My current distro also uses pipewire and I’ve had no issues. I haven’t even needed to configure anything. I originally went to Linux when my XP install died and I couldn’t afford a Win7 license. I was happy enough with Win10 to migrate to that when it came out, and now that Microsoft is forcing people onto Win11 I’m back to Linux as my primary. Pipewire and Proton really took Linux from ‘good enough’ to ‘actually quite nice’.
i currently have something similar with video output: if i turn off my monitor and turn it back on too fast (or if i disconnect/reconnect it), now there is no more picture, and i have to reboot per remote shell to get it back.
oh well, at least there’s an open issue in some github about it, so it will be fixed sometime in the future.
Pulseaudio. For a long time my Sony headphones had no working mic. Then one magical update, I had full HSP as well as A2DP sink. It was amazing - I could take teams calls without having to change headsets!
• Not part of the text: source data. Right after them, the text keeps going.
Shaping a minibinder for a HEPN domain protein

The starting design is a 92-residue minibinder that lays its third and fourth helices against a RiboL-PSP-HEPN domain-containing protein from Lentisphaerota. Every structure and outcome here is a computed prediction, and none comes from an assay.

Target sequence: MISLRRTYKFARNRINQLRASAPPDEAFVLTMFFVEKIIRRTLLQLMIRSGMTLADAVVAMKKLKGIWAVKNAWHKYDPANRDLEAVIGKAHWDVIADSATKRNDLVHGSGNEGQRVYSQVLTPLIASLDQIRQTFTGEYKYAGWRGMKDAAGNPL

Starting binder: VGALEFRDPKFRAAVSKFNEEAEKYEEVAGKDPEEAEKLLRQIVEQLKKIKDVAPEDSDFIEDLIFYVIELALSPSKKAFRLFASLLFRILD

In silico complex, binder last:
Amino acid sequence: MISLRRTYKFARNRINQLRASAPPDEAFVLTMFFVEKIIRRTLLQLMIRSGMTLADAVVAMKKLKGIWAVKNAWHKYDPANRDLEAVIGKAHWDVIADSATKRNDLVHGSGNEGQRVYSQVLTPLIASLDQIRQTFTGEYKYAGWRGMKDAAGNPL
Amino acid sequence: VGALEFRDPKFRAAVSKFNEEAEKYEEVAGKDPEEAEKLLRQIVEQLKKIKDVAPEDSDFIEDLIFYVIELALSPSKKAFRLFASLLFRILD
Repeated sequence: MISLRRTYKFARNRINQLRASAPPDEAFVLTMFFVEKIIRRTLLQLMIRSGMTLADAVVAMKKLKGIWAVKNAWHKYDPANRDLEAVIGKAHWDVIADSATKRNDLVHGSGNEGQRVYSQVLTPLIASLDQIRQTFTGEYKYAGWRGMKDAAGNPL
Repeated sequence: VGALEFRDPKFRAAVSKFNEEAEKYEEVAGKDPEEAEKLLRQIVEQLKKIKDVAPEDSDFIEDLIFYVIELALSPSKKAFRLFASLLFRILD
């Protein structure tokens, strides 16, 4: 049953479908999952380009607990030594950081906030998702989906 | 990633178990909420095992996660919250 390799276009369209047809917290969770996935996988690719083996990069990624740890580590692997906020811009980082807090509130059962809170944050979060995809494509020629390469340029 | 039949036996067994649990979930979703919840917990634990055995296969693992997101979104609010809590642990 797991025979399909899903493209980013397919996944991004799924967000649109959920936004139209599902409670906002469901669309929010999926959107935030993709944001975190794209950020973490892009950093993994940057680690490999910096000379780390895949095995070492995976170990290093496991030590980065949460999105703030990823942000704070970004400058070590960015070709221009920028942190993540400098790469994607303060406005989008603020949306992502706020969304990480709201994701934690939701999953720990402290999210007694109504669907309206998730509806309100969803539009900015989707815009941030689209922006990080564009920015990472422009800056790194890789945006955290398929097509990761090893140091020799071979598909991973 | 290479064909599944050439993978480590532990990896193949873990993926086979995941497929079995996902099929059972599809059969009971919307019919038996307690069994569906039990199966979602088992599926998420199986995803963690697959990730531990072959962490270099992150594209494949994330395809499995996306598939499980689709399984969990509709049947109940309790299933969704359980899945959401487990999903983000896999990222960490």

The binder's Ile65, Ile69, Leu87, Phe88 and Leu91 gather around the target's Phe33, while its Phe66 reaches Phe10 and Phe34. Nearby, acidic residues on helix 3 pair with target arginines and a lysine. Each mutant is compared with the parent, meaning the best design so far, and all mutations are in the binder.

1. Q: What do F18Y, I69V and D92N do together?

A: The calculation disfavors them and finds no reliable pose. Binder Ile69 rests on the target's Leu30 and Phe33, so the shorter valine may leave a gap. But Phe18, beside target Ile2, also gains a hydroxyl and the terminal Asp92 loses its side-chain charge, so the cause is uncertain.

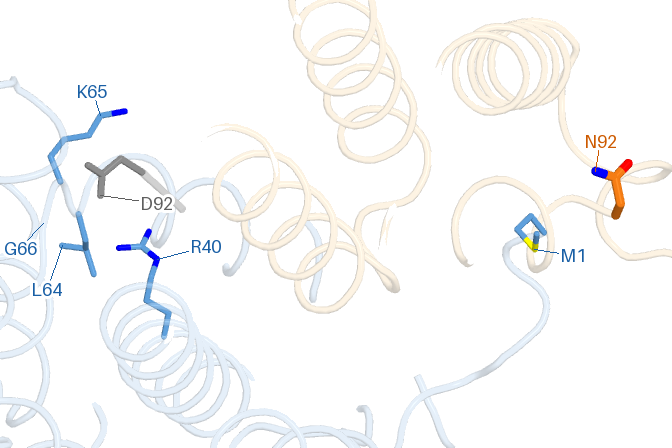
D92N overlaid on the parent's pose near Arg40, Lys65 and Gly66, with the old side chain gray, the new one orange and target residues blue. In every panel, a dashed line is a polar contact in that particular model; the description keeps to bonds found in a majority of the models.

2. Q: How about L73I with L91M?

Then one not-so magical update, poof it just went. I tried to scour the bug list in pulseaudio to find anyone who had experienced the same but found the bugtracker impossible to navigate without a login account.
So now I wait, and update, and pray for an update that restores this feature.
The answer is PipeWire. It’s a drop-in replacement for PulseAudio that works.
I think that’s just branding. I use the pipewire / wireplumber stack for a while and have not noticed any big gains over vanilla pulse
FYI, Pulse and Pipewire are two different audio servers, not just branding.
Pipewire should be more like JACK, but easier to use like PulseAudio. That was the whole point of it.
I heard that he wrote that song after visiting an underground mall in Japan. How gnarly was that mall, that it made Jamaroquai write a song about technology being fucked up?
Japan is in the 23th century already
In tech: maybe
Other than that it often feels like 1950s America
Even in tech, there are things that probably haven’t changed in the past 25 years
True, but I give them the fax machines in their public offices and floppy disks on trains because the service works. I’d rather have it this way than switching everything to the newest ipads and breaking the service on the way.
True, it’s a lot of paperwork and not the most efficient, but I can trust that it will work
I’ve never had Linux sound issues I got no idea what u guys are always on about.
Does your distro use pipewire by any chance? That would explain the lack of issues.
Wrong OS, that’s Windows.
Since Pipewire came around that means. Before… well… let’s not talk about the collective Pulseaudio trauma.
Which is fixed after just reinstalling the driver …
Oh god, I had such weird issues with audio on my manjaro desktop with pulseaudio … Never touched anything related to sound on that system again, out of fear everything would break down again. I didn’t switch to pipewire until years later.